De l'observation des symétries à la théorie des groupes

Dans un article titré « Sur la symétrie des phénomènes physiques » et publié par le Journal de physique en 1894, Pierre Curie affirme que « lorsque certaines causes produisent certains effets, les éléments de symétries des causes doivent se retrouver dans les effets produits ». Si cette hypothèse raisonnable est avérée, il appartient au chercheur de mettre au jour ces éléments de symétries que l'on pourrait qualifier de fondamentales à partir de l'observation de phénomènes naturels et de l'analyse d'expériences soigneusement contrôlées. La cristallographie a certainement été le premier domaine où, bien avant la remarque de Pierre Curie, les observations macroscopiques ont conduit les physiciens à comprendre quelles symétries régnaient à l'échelle microscopique. Les travaux des précurseurs que furent par exemple Robert Hooke et Christiaan Huygens au xviie siècle amenèrent les premières classifications scientifiques des réseaux cristallins réalisés par la nature, par René Just Haüy en 1781 et Auguste Bravais en 1843.
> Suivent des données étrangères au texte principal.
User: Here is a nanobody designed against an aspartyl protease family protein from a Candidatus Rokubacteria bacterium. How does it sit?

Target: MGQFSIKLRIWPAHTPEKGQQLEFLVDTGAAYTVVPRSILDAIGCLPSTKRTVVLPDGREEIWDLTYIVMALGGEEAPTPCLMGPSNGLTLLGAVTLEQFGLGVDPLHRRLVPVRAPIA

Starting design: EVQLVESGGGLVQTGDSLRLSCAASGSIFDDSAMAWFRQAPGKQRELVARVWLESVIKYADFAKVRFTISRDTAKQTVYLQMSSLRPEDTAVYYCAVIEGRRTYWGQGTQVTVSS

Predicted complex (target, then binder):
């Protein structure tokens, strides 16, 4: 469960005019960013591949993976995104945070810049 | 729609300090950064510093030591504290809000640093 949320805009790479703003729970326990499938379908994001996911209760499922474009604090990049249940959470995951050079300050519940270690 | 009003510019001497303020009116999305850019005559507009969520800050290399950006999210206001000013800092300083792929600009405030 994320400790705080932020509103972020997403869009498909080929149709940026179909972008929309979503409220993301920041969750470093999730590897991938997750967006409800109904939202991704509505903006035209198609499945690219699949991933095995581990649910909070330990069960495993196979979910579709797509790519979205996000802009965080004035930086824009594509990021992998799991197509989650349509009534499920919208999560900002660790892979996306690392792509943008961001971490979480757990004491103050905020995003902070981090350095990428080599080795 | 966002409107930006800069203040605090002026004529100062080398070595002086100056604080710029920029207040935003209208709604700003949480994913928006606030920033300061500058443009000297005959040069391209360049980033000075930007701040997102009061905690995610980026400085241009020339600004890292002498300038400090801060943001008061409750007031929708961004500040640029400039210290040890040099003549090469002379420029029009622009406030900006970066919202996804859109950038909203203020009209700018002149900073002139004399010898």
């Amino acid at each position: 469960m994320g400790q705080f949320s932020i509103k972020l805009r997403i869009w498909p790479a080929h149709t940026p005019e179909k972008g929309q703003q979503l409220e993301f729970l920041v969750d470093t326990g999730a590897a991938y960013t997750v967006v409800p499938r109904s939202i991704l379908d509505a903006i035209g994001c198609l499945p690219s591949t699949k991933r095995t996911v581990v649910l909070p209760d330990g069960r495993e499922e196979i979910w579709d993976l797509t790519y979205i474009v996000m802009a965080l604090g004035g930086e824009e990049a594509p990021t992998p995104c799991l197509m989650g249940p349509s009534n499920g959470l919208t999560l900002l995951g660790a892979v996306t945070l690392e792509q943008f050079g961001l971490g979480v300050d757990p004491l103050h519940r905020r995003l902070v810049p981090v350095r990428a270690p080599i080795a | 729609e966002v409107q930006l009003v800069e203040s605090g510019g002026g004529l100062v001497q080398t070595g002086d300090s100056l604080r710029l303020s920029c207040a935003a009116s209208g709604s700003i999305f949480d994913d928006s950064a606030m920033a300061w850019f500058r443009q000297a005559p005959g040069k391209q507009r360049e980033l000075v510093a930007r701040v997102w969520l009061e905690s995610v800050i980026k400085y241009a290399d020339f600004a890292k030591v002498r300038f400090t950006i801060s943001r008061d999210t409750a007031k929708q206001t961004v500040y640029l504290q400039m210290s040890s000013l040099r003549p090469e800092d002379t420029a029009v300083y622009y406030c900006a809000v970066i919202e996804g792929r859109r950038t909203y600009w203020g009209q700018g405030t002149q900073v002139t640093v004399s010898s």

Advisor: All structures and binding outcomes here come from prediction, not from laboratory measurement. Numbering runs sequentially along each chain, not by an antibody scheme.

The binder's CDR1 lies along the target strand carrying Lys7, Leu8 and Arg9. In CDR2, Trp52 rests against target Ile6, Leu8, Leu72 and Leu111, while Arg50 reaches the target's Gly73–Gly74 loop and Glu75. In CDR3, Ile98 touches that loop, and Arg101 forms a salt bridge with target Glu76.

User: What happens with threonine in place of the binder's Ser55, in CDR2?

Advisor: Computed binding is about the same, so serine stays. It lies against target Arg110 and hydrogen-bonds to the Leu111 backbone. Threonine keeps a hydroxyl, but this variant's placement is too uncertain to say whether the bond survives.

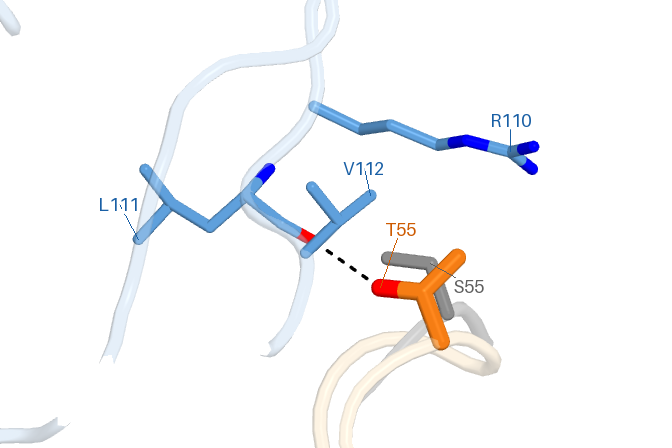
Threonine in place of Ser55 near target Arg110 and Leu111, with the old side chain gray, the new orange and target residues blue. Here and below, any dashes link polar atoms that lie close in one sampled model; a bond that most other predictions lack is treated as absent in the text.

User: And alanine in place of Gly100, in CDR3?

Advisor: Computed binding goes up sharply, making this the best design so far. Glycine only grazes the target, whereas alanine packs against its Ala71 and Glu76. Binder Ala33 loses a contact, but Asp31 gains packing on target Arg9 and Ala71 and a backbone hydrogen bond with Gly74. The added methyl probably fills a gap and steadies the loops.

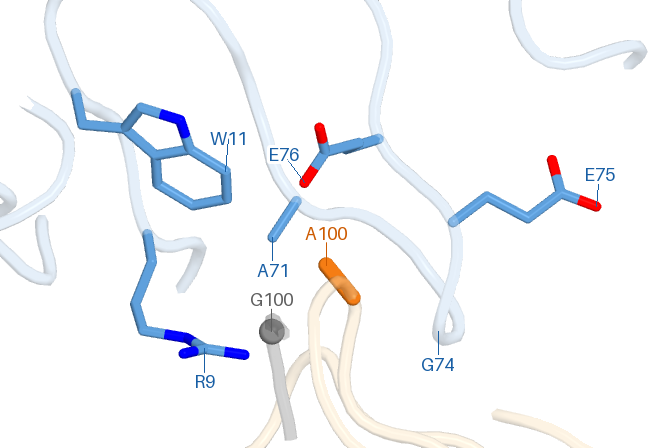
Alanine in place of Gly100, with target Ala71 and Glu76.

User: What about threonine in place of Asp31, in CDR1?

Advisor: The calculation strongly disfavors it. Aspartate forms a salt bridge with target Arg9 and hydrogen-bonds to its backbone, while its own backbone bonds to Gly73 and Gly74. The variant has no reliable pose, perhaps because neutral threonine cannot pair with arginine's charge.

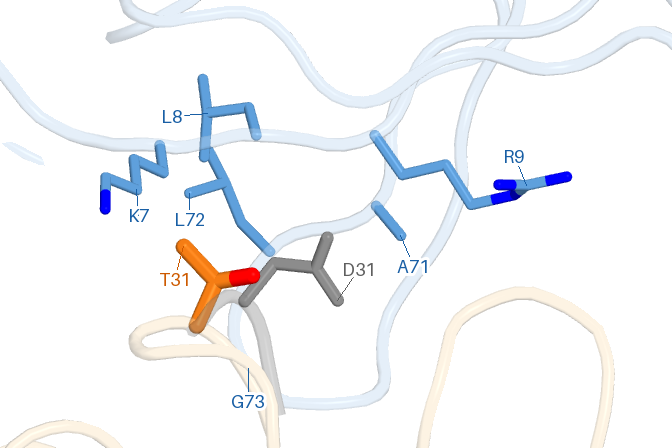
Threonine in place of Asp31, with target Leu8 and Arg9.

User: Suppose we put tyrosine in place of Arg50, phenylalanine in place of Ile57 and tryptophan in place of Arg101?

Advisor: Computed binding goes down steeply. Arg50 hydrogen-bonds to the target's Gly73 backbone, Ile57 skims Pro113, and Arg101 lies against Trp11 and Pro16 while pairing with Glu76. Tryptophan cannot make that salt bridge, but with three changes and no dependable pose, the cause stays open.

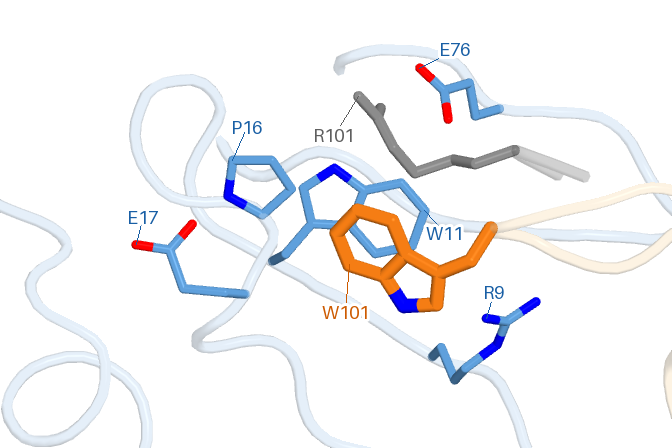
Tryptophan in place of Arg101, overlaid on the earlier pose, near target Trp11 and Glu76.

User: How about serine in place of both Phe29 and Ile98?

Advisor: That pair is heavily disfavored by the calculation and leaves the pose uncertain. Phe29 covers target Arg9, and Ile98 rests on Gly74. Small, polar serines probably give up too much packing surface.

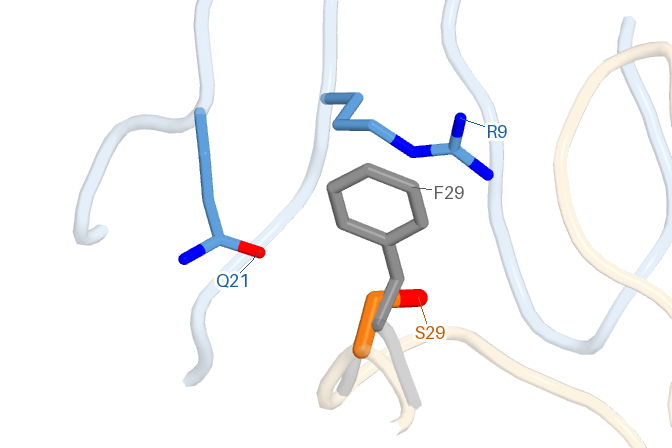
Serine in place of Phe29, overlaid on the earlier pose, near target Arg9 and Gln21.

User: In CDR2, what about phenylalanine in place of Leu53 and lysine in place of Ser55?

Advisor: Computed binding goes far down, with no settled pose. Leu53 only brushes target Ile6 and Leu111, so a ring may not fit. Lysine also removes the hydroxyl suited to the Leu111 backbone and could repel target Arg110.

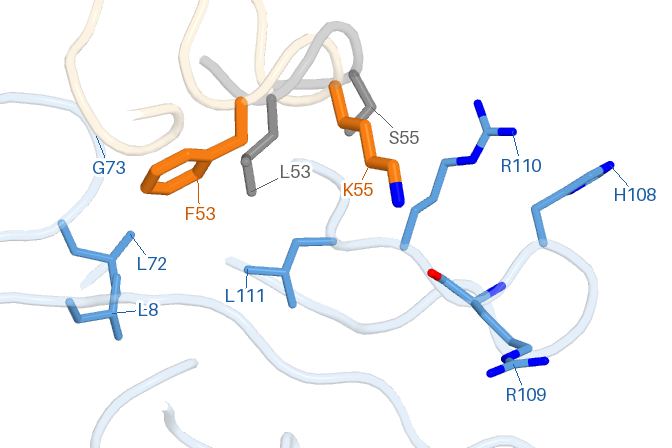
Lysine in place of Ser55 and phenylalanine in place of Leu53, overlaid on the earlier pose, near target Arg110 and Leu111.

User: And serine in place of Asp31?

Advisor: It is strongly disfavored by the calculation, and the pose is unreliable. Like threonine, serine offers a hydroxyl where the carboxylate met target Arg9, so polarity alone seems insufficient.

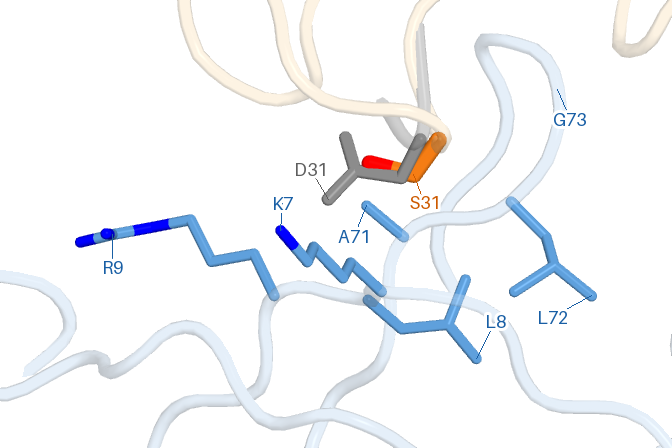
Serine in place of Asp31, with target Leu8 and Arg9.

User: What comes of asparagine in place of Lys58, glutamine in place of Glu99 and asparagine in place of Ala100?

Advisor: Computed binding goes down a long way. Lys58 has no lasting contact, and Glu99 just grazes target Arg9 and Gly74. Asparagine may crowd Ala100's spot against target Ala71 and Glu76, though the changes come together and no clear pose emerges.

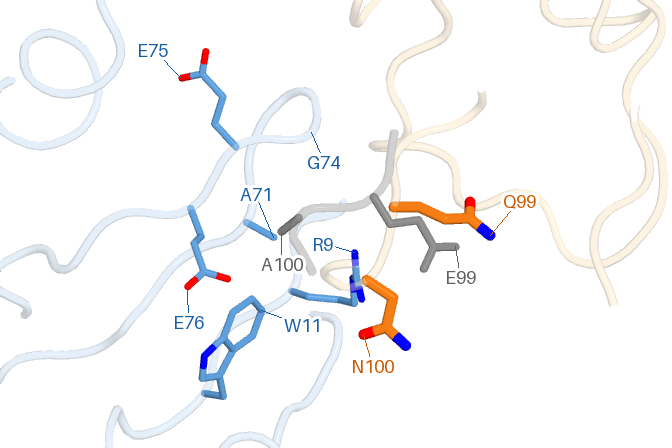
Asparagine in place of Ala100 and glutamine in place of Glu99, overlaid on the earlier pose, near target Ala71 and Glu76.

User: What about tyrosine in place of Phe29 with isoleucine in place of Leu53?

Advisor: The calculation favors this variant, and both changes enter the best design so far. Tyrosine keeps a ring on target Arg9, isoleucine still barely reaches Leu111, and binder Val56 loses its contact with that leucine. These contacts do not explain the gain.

Les relations fécondes entre les mathématiques et la physique ont permis de mieux tirer parti de ces observations. Dans un premier temps, la compréhension du concept de symétrie en géométrie a permis d'être plus précis sur la notion d'état symétrique d'un système physique. Une figure (par exemple un certain nombre de points) est dite symétrique par rapport à une transformation (par exemple une rotation de 90 degrés autour d'un point) si elle est inchangée lorsque cette transformation a été appliquée à chacun de ses éléments. On dit alors que cette transformation est une symétrie de la figure géométrique. On remarquera que cette définition est un peu différente de l'usage courant du mot symétrique : « on voit notre symétrique dans un miroir » se traduit par « on voit le transformé de notre corps par une réflexion sur un plan » ; de plus, comme notre corps n'est pas inchangé dans cette transformation puisque ce qui est à gauche apparaît à droite dans l'image et réciproquement, cette opération sur notre corps n'est pas en fait une opération de symétrie.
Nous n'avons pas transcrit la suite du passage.